Extract all lines in the data that contain the word "Client".

++++ The input

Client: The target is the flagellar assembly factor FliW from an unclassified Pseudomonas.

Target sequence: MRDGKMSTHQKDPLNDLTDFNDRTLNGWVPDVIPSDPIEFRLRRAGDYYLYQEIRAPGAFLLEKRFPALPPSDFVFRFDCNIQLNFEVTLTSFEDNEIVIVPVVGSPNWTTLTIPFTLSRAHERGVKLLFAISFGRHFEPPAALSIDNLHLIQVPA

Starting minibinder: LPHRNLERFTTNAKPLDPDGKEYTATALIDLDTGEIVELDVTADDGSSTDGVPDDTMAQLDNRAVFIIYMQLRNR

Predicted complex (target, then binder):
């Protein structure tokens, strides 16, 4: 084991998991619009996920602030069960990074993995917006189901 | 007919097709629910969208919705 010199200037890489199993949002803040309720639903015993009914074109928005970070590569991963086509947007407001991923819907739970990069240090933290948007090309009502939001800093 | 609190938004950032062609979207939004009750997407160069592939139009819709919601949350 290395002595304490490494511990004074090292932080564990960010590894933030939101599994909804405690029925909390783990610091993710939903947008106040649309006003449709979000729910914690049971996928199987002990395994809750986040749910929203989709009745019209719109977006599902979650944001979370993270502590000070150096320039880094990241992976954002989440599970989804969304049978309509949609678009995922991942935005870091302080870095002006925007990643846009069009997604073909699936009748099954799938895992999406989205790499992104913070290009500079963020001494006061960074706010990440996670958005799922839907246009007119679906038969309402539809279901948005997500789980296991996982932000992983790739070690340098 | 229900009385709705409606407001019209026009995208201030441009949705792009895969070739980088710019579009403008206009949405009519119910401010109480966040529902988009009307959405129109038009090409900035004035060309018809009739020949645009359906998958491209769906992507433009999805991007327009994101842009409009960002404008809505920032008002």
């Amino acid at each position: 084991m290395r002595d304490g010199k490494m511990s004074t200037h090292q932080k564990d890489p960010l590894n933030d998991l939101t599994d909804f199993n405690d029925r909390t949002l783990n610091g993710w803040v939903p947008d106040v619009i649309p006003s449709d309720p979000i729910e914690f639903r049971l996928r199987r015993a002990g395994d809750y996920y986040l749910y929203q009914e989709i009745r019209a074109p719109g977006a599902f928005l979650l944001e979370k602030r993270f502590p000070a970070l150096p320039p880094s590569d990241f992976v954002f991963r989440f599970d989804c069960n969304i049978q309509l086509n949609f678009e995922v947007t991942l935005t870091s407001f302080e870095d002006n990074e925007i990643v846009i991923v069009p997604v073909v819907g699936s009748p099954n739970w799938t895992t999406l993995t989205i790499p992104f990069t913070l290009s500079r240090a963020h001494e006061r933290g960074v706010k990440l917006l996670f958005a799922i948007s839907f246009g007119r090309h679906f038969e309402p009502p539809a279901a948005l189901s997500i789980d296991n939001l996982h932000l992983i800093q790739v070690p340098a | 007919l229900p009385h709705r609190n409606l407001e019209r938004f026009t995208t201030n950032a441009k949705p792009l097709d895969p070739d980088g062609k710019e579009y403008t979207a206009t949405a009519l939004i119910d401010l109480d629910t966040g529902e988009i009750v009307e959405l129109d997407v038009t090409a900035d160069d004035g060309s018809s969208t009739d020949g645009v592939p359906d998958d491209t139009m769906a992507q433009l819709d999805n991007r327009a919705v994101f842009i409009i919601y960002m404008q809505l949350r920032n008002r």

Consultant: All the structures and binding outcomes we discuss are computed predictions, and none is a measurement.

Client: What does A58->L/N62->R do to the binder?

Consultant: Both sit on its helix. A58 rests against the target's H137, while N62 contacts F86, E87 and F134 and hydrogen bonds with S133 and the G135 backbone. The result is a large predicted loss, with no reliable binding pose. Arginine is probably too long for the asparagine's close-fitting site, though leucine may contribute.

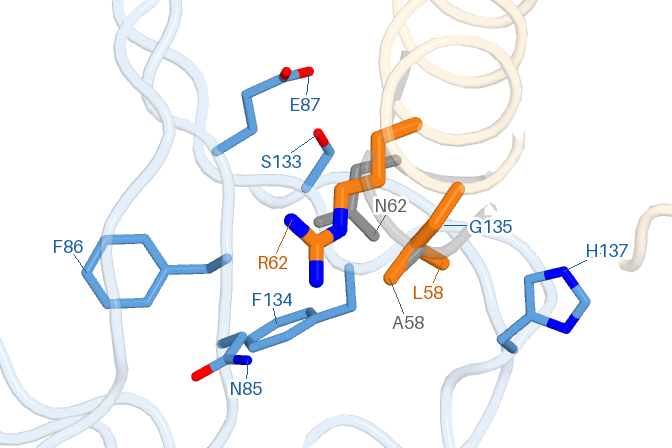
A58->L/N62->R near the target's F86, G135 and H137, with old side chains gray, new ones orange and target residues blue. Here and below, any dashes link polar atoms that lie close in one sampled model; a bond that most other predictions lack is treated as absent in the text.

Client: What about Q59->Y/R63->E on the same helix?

++++++++

» **Reply**
Client: The target is the flagellar assembly factor FliW from an unclassified Pseudomonas.
Client: What does A58->L/N62->R do to the binder?
Client: What about Q59->Y/R63->E on the same helix?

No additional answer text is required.